意外にもあれから怪奇現象の一つも起きていなくて、気味の悪い新聞記事のことも噴火慰霊碑に自分の名前が刻まれていたことも忘れかけていました。
「分納相談お願いしまーす」
「はいはい」
今日は電話も面談も盛況で、朝からひっきりなしに未収患者の対応にあたっていました。雨納芦市立病院は公立病院なので、生活に困窮しているにも関わらず、財布も持たずに何食わぬ顔で受診する者が後を立たないのです。
病院の前身が定額診療所であることからもわかるとおり、応召義務に違反しない限りはお金がないからといって診療を断ることはしませんし、民間病院と違い簡単に出入り禁止にしたりもできません。

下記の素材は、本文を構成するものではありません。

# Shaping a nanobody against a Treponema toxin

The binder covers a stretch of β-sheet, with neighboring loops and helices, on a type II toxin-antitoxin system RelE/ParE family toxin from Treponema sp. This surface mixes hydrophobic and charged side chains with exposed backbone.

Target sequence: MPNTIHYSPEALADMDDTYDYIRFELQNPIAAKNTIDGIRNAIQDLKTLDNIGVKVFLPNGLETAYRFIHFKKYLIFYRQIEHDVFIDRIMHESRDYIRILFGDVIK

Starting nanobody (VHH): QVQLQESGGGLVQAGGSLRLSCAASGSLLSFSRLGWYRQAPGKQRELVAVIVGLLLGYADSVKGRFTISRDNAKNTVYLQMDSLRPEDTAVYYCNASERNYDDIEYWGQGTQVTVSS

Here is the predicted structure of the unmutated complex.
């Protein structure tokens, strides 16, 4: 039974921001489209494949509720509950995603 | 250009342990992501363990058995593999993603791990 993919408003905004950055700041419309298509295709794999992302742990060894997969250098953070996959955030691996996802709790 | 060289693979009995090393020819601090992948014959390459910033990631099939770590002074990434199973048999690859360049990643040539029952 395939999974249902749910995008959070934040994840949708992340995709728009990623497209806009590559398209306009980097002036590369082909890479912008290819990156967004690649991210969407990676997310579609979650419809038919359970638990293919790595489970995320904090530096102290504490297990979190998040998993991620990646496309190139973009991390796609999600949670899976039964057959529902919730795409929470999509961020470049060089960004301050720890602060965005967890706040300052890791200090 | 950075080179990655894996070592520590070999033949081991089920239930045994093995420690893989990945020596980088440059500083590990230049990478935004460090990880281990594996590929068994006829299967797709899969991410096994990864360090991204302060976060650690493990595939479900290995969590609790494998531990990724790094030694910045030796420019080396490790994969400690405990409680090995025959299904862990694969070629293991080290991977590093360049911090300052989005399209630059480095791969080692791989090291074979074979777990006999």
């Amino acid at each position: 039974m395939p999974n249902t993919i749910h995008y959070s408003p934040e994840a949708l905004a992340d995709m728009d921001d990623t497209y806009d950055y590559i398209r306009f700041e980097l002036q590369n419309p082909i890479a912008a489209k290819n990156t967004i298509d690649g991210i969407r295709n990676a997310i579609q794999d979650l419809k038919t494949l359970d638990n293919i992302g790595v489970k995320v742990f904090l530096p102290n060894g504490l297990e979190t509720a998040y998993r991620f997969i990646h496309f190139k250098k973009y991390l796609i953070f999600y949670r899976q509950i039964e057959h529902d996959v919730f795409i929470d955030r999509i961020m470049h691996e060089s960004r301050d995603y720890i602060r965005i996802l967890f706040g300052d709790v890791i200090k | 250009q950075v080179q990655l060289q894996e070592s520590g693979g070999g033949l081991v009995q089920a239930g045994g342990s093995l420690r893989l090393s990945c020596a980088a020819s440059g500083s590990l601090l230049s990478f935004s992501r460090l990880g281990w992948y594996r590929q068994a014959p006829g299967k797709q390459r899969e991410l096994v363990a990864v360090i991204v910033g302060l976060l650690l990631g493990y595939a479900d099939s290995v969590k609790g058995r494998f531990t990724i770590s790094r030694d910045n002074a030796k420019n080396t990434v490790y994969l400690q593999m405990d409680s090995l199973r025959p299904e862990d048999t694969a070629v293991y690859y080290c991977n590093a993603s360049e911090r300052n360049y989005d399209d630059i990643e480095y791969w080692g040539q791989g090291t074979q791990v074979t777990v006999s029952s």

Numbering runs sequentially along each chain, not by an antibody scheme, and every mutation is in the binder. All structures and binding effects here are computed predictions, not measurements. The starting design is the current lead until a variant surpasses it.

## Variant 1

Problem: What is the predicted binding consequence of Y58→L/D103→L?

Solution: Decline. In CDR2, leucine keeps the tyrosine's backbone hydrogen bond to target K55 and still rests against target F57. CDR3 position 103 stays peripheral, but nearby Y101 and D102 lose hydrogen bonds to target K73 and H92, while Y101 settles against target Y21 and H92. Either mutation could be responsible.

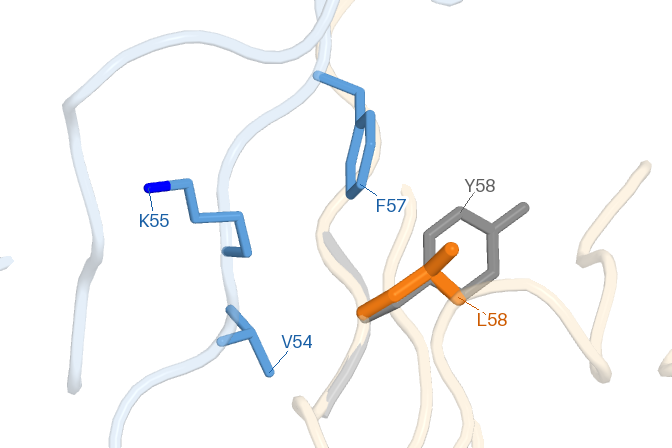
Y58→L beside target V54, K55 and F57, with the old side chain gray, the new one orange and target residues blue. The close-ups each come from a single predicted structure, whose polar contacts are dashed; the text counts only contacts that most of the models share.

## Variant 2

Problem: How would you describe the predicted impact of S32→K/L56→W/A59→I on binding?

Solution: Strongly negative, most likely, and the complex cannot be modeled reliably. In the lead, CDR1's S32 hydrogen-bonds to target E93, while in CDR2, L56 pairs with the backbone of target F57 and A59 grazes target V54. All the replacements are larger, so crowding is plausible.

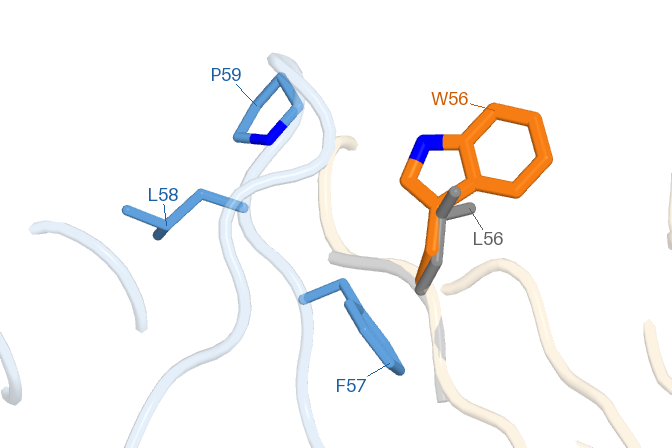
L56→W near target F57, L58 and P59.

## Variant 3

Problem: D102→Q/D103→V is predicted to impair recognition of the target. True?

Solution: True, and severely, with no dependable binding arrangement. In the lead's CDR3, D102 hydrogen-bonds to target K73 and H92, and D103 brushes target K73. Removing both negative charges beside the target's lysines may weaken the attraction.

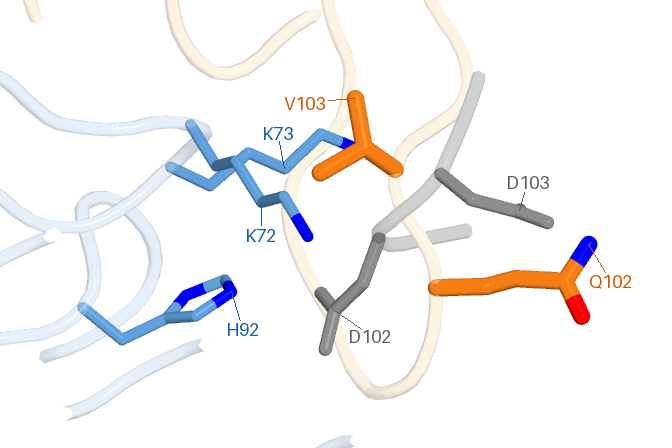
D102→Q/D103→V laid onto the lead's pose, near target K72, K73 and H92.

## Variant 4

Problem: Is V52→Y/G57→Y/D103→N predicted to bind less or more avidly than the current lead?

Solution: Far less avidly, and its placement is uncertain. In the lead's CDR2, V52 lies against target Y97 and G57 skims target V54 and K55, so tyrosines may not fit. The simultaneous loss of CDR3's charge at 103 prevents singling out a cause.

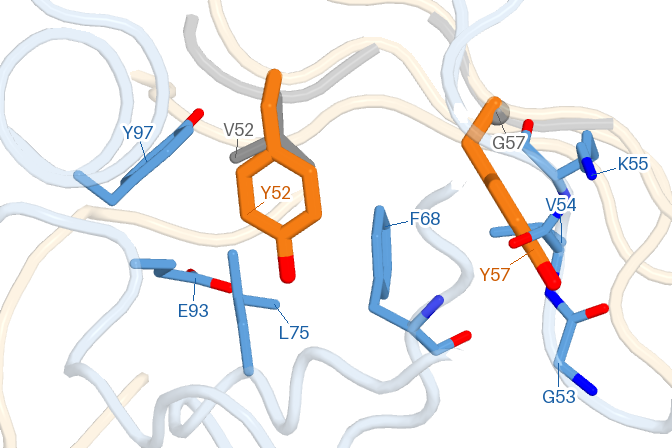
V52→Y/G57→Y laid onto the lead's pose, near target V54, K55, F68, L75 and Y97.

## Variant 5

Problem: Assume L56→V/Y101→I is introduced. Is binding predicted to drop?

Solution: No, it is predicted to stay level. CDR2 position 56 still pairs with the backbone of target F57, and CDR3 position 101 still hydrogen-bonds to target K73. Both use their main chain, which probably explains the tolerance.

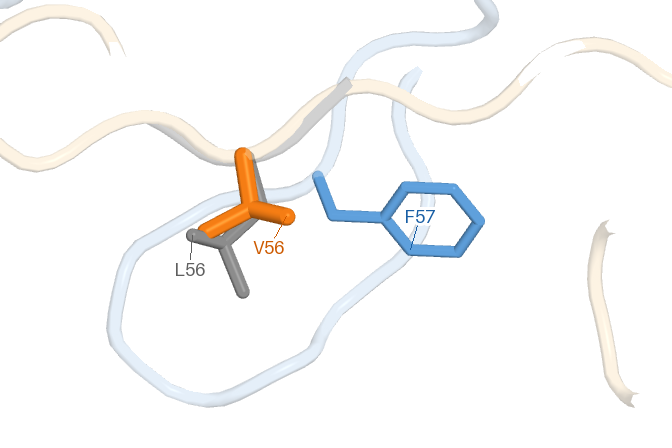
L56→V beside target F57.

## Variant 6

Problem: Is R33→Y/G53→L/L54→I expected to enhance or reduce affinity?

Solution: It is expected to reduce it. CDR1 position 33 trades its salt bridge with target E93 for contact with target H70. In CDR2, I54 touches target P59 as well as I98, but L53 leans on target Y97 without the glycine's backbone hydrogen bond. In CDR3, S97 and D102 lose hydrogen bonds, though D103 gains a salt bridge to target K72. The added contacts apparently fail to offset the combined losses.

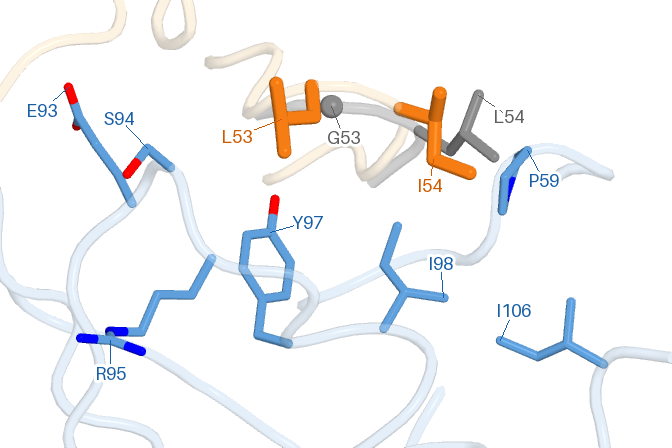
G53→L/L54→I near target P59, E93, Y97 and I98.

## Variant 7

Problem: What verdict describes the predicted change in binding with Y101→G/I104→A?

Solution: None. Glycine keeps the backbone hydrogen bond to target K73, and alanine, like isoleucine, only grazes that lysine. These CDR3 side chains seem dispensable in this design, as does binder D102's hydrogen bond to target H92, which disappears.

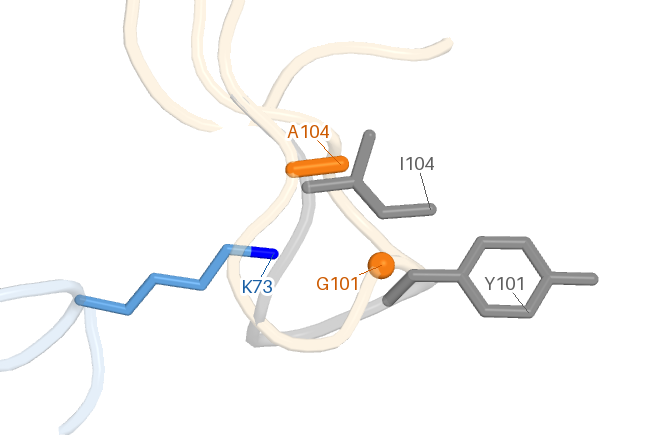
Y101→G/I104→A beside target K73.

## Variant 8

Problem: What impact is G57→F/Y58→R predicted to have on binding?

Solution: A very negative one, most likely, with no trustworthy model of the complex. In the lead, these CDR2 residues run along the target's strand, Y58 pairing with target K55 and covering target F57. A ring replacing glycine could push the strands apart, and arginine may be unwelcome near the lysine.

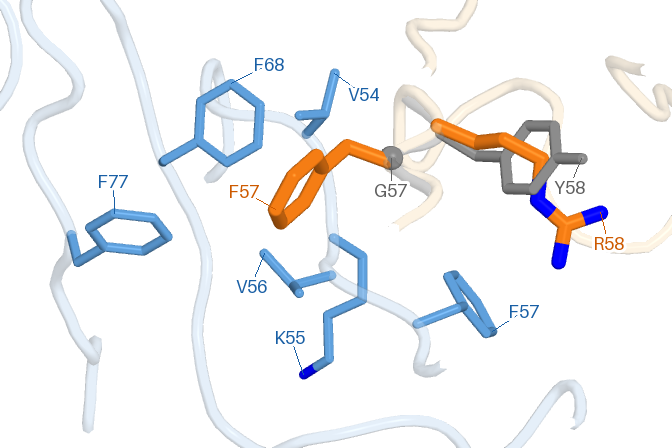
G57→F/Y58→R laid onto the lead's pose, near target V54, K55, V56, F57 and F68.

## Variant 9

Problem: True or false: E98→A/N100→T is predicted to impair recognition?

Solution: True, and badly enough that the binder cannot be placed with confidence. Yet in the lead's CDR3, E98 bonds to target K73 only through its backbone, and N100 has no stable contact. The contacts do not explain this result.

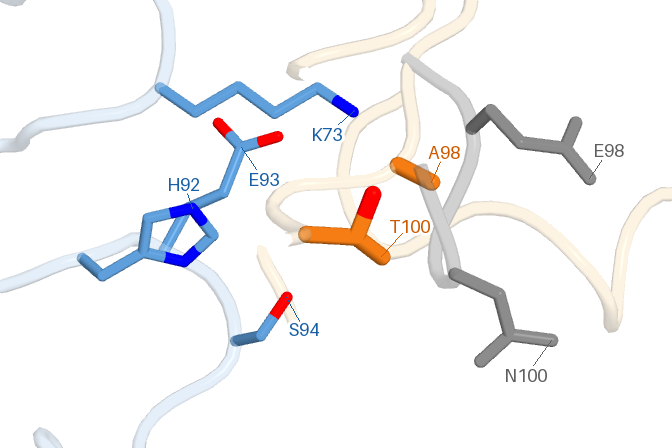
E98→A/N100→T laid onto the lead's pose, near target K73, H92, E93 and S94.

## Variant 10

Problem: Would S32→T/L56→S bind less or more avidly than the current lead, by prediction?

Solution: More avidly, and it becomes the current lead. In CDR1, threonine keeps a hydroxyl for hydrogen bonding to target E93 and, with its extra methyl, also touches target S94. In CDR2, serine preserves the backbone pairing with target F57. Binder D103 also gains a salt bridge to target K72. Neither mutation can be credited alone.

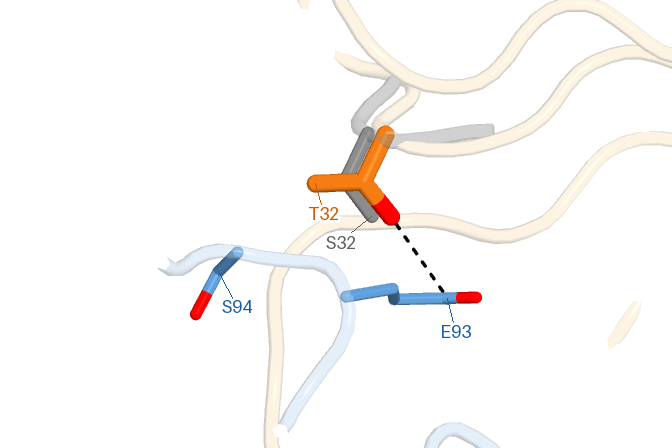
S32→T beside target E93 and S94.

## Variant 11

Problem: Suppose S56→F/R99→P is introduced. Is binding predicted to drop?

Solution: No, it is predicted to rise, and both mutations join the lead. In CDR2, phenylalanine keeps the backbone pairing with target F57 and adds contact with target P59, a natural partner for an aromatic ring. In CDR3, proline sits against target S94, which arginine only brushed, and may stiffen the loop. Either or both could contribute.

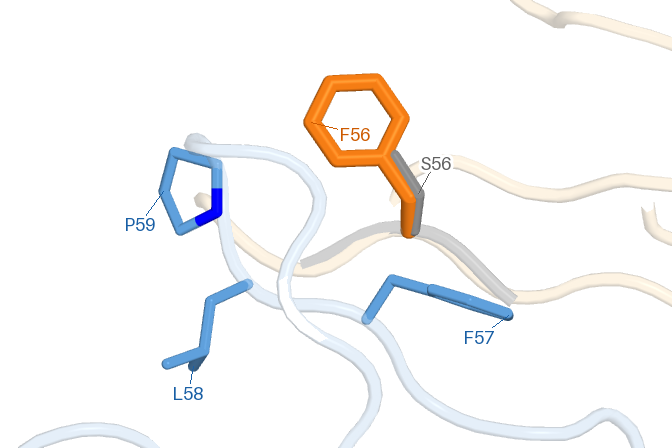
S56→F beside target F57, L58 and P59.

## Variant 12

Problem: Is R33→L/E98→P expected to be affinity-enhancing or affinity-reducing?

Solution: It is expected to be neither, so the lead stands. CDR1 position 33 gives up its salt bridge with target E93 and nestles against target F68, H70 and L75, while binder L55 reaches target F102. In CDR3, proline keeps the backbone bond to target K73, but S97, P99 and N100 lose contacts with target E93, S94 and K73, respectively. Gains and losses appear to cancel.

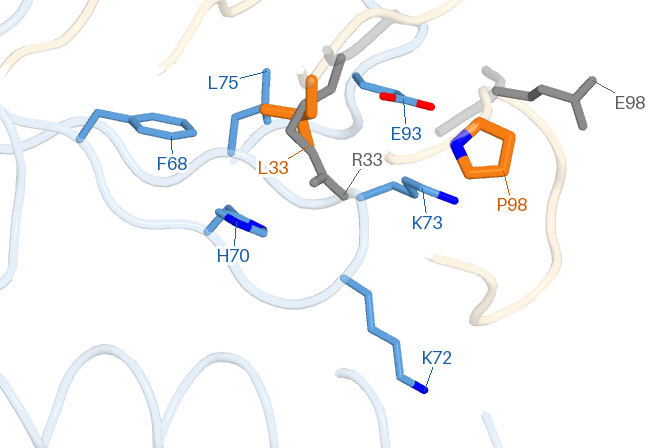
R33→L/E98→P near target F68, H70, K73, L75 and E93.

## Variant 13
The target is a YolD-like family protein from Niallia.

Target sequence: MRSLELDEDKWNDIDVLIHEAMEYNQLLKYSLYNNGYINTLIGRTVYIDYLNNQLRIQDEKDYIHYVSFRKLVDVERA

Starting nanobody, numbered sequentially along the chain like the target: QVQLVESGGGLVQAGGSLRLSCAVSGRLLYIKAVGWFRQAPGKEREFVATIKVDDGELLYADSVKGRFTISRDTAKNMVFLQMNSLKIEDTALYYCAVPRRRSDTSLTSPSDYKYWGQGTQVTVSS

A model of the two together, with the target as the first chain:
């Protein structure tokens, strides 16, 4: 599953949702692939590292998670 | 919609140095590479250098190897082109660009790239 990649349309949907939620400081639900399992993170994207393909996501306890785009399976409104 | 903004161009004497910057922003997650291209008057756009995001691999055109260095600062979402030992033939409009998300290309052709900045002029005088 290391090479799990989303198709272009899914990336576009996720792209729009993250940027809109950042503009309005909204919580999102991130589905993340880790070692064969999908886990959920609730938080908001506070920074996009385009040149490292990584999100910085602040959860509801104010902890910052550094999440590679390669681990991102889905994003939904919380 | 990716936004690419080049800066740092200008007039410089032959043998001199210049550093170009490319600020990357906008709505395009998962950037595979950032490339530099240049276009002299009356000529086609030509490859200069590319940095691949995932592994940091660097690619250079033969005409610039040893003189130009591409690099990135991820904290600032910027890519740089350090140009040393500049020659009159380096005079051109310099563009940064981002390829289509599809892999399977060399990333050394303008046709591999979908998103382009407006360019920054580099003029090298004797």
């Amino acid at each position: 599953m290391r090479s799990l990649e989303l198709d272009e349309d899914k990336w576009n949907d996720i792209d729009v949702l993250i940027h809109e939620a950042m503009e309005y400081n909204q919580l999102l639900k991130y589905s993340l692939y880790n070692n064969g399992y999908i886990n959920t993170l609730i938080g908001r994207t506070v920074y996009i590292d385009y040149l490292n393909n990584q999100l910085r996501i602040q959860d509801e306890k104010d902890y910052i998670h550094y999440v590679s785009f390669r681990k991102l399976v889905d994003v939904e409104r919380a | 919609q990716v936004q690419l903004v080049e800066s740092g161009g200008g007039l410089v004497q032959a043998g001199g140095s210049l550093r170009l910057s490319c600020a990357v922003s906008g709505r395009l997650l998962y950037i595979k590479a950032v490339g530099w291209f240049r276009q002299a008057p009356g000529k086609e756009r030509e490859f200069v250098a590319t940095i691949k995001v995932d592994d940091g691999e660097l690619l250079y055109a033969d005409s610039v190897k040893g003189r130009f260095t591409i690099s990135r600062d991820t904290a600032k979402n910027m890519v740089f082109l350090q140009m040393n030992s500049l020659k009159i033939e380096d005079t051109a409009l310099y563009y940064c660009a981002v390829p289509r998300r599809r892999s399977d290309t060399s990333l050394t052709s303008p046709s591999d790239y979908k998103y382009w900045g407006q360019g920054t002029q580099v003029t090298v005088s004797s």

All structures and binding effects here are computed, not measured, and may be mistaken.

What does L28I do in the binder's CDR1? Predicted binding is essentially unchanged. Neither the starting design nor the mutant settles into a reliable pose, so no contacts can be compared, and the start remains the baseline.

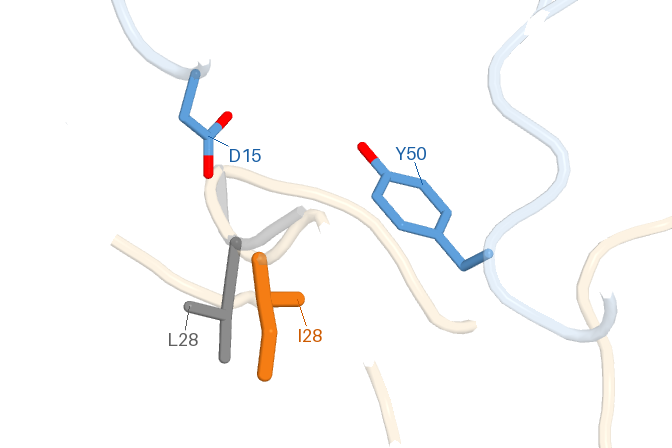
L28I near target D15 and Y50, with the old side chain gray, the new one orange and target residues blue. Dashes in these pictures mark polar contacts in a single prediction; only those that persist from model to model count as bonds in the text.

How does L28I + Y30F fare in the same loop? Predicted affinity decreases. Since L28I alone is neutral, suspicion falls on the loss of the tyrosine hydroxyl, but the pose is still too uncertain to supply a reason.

彼らは決まって開き直り、分割での納付もごくごく少額しか払いません。こちらが強制的に取り立てる術がない事をわかっているんです。
確かに今後未収金残高がどれだけ膨らもうが、雨納芦市議会はどの会派も何も突っ込まないでしょうし、逆に激しく取り立てする方が多方面から非難を受けることでしょう。
「こんにちは……」
「やあ井道さん」
でも、みなさんにもぜひ考えてみてほしいですね。公立病院は誰にでも公平に医療を提供する病院であると同時に、運営は市民の税金で成り立っているということを。公平性を記すのであれば、きちんと支払っている大多数の患者のためにも未収者には厳しくいかないとダメだと思うんです。
「お金、用意できませんでした…」
それは、井道明子だって例外ではありません。
今日は彼女が子どもを出産した際に払えなかった医療費を工面してくる約束の日でした。
「まあ、一応言い訳を聞こうじゃないか」
「この子……佐和李のご飯とか、おしめとか、とにかく子育てにお金がかかるんです。知り合いから借りたりして何とかその日を凌いでいるくらいで、とてもじゃないけど医療費なんて……」
「それならもう、生活保護を受けないと」
「嫌よ! それだけは、いや……。この子の将来に傷をつけたくないの。ねえ、お願い、もう少しだけ待ってくれないかしら」
そう懇願する彼女は相変わらず同情するほど痩せこけていて、自分は満足に食べてすらいないのが一目でわかります。すやすやと腕の中で眠る赤ん坊の血色が悪くないのだけがせめてもの救いでしょうか。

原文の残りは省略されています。